Research from Indiana University shows that concerns about the impact of solar development on U.S. agricultural production are largely overstated, with corn, soybean and wheat prices expected to rise less than 5.6% if the buildout of large-scale solar on cropland is consistent with historical patterns.
Expanding utility-scale solar energy in the United States is unlikely to jeopardize food security, according to new research.
Researchers Jerome Dumortier and Rafael M. Almeida, from Indiana University, used a county-level agricultural model to investigate how replacing cropland with utility-scale solar farms could affect land allocation, crop prices, agricultural production, and farm incomes for major crops in the United States.
A base case for solar expansion found that if 40% of future solar development were placed on cropland, a rate the research report found is consistent with historical patterns, corn, soybean and wheat prices would increase by less than 5.6%. This figure is around a third compared to long-term estimates related to biofuel production.
In a major solar expansion scenario, which took into account the impact of 80% of new solar development taking place on cropland, price increases were calculated at 9.6% and 8.8% for corn and soybeans, rising to 18.4% for wheat. The differentiation is explained by wheat being located in areas with higher solar potential, the research article said.
The newspaper explains that the impacts on commodity prices are moderate because the total land area is significantly larger than the area required for solar farms. “Notably, the scenarios modeled in this analysis are also unlikely as they rely on a high proportion of cropland replacement to meet future solar deployment targets, and do not take into account location on pasture, grassland or marginal cropland,” it adds.
Dumortier said pv magazine that a central goal of the study was to replace speculation with data as debates over where solar projects should be built become increasingly heated.

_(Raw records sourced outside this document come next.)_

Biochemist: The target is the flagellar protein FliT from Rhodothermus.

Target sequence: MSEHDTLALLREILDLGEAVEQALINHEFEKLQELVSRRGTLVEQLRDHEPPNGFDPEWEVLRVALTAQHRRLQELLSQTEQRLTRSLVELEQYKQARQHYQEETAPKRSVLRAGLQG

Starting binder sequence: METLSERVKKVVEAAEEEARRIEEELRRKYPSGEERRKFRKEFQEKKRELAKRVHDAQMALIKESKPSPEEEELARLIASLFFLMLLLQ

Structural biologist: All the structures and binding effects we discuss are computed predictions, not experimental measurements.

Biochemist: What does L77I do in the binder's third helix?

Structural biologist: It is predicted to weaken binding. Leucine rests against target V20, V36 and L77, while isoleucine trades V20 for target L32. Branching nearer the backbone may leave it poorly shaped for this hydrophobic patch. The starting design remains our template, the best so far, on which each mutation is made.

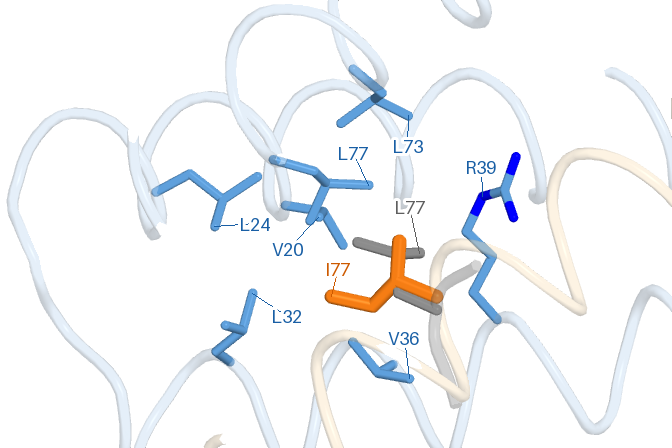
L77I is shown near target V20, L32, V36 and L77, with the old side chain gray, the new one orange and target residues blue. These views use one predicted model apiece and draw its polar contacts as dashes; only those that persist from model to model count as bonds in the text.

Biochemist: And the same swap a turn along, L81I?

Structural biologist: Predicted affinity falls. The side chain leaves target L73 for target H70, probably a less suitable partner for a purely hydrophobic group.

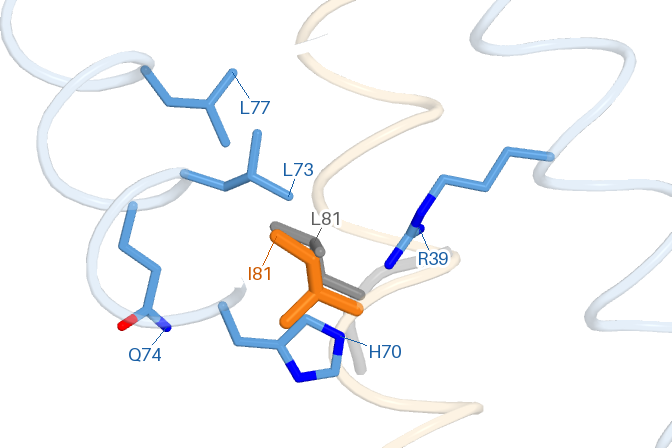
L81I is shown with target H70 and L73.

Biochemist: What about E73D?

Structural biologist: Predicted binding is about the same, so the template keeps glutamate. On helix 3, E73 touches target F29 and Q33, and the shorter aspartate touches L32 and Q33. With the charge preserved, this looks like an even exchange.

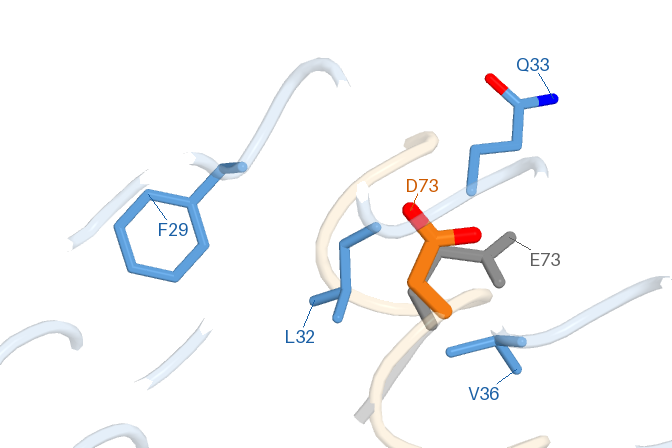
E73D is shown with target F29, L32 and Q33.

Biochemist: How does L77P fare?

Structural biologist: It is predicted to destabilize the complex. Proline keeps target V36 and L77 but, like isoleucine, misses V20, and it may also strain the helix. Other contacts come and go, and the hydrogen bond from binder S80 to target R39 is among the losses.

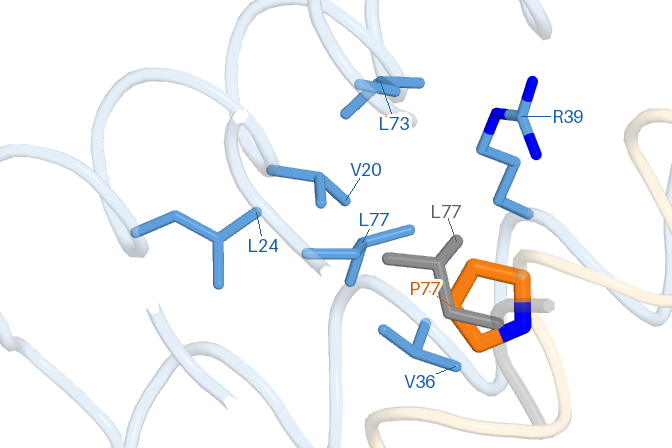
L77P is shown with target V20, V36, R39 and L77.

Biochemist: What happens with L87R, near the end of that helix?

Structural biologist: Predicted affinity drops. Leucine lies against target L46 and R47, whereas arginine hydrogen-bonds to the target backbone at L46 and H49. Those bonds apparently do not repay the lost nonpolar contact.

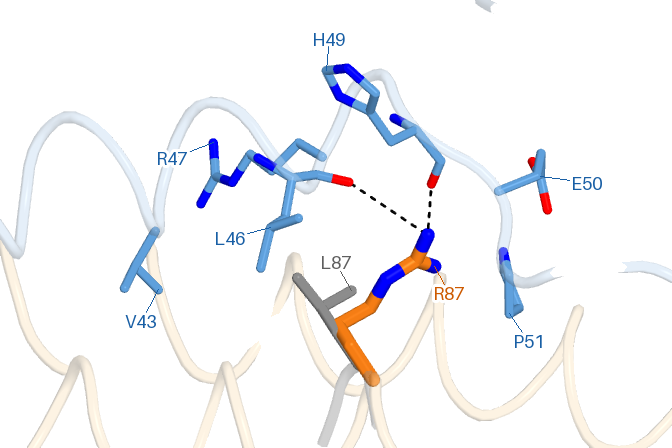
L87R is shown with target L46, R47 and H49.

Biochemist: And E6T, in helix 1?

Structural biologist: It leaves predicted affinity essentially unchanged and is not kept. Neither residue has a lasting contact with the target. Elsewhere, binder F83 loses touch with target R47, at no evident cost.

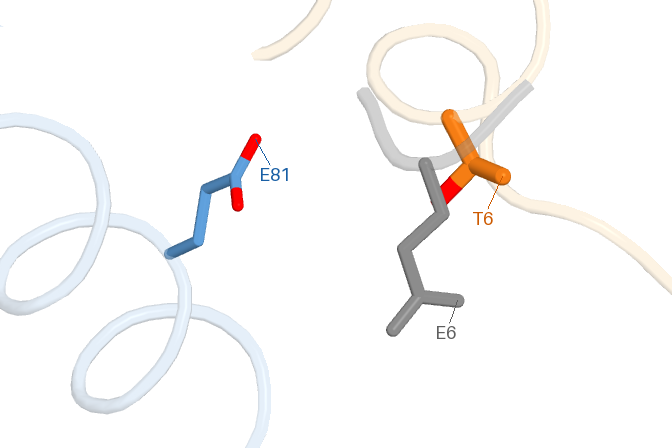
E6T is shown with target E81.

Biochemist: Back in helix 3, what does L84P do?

“Much of the public debate about solar development on agricultural land has been driven by incomplete comparisons. Some estimates reported in the media compare solar energy needs to states the size of New Jersey, Maryland or even West Virginia, which naturally raises concerns. While the comparison to states is correct, it must be placed in proportion to the total amount of land available,” Dumortier explains.
“The United States has a vast amount of agricultural land, and total cropland area has been declining for decades as productivity gains allow farmers to produce more with less land. These market effects lead to a downward trend in crop prices in the absence of shifts in demand or supply.”
Dumortier also said that meeting rising electricity demand with domestically produced energy, rather than remaining exposed to price fluctuations associated with globally traded fossil fuels and the geopolitical instability that impacts them, is a matter of both economic and national security importance.
“Solar installations are a domestic infrastructure and use fuel that is free and never subject to sanctions. Farmers understand this arithmetic well,” Dumortier said. “For generations, they have supported ethanol policy precisely because converting excess crop production into fuel creates an additional source of domestic energy demand and thereby supports crop prices. Solar leasing offers an additional supply-side opportunity: land that market forces are already withdrawing from crop production can generate stable long-term rents, diversifying agricultural incomes without endangering the broader agricultural system.”
“The data should give policymakers and the public reason to take a more measured view of a debate that has so far had more heat than light,” he added.
The research results are presented in the research paper “Limited impact of solar energy expansion on agricultural production and crop prices in the United States”, available in the magazine Land use policy.